PROBLEM REQUIREMENTS: When you reach the line that contains "L42K and L39G" in the data below, start reproducing lines exactly, and stop after the line that contains "8. F1Q with".

EXERCISE MATERIAL:
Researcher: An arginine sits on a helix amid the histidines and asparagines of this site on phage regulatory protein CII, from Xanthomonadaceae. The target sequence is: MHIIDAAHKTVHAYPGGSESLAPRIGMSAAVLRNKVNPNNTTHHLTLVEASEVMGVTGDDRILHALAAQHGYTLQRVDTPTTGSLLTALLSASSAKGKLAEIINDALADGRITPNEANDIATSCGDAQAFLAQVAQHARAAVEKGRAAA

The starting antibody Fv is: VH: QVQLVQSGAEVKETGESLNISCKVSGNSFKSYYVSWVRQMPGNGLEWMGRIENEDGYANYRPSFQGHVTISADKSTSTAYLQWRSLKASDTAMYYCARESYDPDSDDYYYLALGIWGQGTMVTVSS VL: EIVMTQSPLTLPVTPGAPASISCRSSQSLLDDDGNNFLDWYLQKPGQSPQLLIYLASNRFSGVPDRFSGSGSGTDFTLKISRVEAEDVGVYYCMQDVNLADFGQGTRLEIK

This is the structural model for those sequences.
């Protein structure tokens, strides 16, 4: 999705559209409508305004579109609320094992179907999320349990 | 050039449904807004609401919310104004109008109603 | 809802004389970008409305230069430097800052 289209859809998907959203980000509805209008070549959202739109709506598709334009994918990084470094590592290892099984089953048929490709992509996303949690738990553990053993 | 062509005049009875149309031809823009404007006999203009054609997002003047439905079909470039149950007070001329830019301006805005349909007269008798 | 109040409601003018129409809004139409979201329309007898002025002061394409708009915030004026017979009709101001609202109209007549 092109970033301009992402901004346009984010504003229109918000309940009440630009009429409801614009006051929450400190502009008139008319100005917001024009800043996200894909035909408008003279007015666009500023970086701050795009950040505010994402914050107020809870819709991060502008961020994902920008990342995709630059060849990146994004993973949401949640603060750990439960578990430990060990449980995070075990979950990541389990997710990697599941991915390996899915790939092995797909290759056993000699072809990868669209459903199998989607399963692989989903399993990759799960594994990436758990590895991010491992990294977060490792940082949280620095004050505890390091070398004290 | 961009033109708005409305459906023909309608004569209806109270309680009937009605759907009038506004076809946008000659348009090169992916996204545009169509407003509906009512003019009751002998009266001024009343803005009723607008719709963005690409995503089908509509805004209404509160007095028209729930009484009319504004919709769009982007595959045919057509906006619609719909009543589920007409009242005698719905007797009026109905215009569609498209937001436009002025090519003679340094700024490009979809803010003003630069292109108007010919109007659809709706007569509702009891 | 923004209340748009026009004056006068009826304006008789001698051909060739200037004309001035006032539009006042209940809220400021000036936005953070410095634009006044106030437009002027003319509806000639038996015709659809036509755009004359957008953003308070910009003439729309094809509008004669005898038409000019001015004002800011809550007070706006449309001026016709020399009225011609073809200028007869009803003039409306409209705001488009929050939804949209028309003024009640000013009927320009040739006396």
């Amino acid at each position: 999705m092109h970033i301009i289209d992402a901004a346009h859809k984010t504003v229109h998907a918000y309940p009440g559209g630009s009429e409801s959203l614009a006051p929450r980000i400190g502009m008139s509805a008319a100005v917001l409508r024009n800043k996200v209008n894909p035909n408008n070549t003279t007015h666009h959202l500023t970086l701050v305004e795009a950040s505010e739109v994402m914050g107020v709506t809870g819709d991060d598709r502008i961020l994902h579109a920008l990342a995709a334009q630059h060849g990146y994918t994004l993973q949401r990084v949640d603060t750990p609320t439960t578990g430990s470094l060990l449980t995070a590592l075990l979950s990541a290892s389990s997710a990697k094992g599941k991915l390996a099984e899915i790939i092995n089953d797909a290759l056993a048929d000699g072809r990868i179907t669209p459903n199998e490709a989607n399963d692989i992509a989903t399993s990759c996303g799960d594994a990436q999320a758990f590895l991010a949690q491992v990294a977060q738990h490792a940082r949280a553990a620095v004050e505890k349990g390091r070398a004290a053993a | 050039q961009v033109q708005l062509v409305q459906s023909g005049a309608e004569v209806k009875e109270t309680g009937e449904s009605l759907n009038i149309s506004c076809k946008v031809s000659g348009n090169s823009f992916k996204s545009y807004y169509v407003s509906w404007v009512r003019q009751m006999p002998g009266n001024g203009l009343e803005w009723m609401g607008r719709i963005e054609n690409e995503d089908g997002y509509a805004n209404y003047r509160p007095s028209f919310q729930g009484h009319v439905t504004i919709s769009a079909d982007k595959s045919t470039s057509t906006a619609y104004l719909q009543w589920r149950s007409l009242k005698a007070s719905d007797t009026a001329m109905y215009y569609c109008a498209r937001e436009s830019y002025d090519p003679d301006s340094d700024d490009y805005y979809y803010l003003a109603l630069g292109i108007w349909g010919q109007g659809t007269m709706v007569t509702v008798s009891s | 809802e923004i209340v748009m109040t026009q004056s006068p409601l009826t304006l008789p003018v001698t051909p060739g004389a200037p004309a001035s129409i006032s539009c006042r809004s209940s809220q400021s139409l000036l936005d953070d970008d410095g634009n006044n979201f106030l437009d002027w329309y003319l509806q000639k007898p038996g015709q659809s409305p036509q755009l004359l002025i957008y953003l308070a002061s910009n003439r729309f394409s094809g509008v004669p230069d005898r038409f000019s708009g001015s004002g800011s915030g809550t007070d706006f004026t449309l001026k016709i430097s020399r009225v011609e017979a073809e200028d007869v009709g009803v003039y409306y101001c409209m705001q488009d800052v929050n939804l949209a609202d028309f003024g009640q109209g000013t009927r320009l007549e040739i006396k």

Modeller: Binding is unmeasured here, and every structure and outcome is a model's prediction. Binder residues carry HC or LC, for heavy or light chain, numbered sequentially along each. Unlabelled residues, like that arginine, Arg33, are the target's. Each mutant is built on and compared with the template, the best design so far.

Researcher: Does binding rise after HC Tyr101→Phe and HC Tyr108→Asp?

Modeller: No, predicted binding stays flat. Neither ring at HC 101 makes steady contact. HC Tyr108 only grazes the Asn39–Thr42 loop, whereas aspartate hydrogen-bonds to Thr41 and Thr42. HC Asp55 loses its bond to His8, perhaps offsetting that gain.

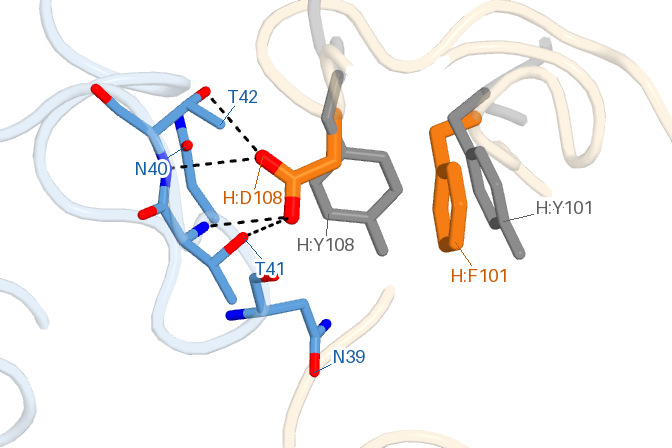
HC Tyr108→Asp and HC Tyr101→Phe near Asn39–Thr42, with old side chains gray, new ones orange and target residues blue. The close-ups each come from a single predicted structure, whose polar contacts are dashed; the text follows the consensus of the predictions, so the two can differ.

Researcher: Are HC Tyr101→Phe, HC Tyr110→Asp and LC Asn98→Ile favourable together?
...
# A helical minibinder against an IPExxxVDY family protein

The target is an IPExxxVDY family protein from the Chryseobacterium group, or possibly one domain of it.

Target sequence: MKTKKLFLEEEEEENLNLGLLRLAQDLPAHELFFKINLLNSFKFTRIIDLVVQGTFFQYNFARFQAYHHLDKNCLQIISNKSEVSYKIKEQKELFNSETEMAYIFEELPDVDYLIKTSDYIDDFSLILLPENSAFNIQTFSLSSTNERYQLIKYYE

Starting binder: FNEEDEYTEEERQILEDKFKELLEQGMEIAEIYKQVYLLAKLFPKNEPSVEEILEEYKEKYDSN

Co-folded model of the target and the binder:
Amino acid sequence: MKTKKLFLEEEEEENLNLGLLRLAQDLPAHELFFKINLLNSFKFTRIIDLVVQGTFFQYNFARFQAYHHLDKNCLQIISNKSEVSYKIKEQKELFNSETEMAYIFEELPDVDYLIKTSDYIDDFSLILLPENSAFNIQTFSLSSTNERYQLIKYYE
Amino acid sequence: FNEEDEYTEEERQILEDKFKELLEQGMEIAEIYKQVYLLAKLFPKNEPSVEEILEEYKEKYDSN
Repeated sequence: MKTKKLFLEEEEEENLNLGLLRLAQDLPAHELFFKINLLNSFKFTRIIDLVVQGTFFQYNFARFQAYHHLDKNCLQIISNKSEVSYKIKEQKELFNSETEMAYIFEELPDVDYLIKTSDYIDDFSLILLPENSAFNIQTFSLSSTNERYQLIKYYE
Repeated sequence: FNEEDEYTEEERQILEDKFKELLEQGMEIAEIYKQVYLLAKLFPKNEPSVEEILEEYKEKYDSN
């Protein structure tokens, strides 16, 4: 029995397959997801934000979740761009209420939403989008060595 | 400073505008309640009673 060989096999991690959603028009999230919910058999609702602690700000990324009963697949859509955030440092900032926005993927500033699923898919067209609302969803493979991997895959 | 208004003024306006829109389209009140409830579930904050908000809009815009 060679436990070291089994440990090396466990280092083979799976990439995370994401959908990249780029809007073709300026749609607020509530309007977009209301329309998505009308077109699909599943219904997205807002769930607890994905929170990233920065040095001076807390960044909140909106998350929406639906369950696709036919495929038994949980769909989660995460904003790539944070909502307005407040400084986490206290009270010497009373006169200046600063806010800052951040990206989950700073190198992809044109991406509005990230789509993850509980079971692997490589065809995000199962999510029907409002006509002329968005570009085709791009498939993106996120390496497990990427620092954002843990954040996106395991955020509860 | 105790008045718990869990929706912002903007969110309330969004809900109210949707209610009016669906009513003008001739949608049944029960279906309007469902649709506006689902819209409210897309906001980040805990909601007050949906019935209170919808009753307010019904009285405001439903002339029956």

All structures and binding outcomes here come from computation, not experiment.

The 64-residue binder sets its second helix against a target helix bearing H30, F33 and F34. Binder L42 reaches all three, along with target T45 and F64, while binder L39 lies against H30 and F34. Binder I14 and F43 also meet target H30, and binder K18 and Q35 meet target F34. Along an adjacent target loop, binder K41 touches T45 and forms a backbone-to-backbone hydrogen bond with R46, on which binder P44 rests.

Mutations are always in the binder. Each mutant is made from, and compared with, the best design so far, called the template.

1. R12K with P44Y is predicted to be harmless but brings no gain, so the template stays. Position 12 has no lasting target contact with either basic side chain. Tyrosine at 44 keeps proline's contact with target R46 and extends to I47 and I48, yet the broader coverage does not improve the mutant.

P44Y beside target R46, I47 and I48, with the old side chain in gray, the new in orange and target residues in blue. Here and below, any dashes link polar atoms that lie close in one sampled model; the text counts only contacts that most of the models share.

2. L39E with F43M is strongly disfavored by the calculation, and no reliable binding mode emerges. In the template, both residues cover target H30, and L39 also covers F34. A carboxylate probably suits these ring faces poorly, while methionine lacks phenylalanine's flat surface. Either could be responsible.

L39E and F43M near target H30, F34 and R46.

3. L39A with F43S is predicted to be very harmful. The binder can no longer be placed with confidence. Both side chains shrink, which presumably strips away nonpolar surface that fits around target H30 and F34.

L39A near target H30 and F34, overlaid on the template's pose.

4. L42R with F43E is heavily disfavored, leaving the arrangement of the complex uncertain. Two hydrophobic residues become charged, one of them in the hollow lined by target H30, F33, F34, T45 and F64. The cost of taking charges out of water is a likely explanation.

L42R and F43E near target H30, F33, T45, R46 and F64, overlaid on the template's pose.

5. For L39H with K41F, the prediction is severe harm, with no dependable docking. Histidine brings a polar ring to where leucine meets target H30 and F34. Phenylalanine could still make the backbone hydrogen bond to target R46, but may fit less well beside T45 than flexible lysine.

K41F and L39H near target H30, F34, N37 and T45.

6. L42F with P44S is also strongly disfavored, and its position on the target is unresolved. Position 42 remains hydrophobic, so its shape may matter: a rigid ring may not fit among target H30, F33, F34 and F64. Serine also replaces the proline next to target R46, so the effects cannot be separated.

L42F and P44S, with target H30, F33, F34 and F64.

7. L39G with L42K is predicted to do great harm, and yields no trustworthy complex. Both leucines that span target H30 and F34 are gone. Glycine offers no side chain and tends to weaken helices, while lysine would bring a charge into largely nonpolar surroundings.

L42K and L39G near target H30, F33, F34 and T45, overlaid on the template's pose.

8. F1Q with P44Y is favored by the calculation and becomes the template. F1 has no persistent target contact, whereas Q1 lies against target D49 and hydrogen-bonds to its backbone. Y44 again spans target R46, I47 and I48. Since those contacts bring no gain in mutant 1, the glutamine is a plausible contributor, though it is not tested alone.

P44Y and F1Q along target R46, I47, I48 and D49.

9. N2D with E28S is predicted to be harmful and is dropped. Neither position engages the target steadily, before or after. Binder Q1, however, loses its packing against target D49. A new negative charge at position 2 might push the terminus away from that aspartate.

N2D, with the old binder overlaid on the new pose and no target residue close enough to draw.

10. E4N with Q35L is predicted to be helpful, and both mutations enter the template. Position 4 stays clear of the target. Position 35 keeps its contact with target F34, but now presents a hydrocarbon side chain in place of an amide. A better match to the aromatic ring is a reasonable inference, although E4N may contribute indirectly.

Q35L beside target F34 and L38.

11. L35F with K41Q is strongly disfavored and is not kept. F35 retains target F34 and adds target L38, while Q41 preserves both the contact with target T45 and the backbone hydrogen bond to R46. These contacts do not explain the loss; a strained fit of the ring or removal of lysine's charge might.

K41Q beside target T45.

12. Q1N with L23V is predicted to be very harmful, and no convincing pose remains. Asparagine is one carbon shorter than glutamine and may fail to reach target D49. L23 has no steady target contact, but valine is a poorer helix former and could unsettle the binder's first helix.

RESULT:
L42K and L39G near target H30, F33, F34 and T45, overlaid on the template's pose.

8. F1Q with P44Y is favored by the calculation and becomes the template. F1 has no persistent target contact, whereas Q1 lies against target D49 and hydrogen-bonds to its backbone. Y44 again spans target R46, I47 and I48. Since those contacts bring no gain in mutant 1, the glutamine is a plausible contributor, though it is not tested alone.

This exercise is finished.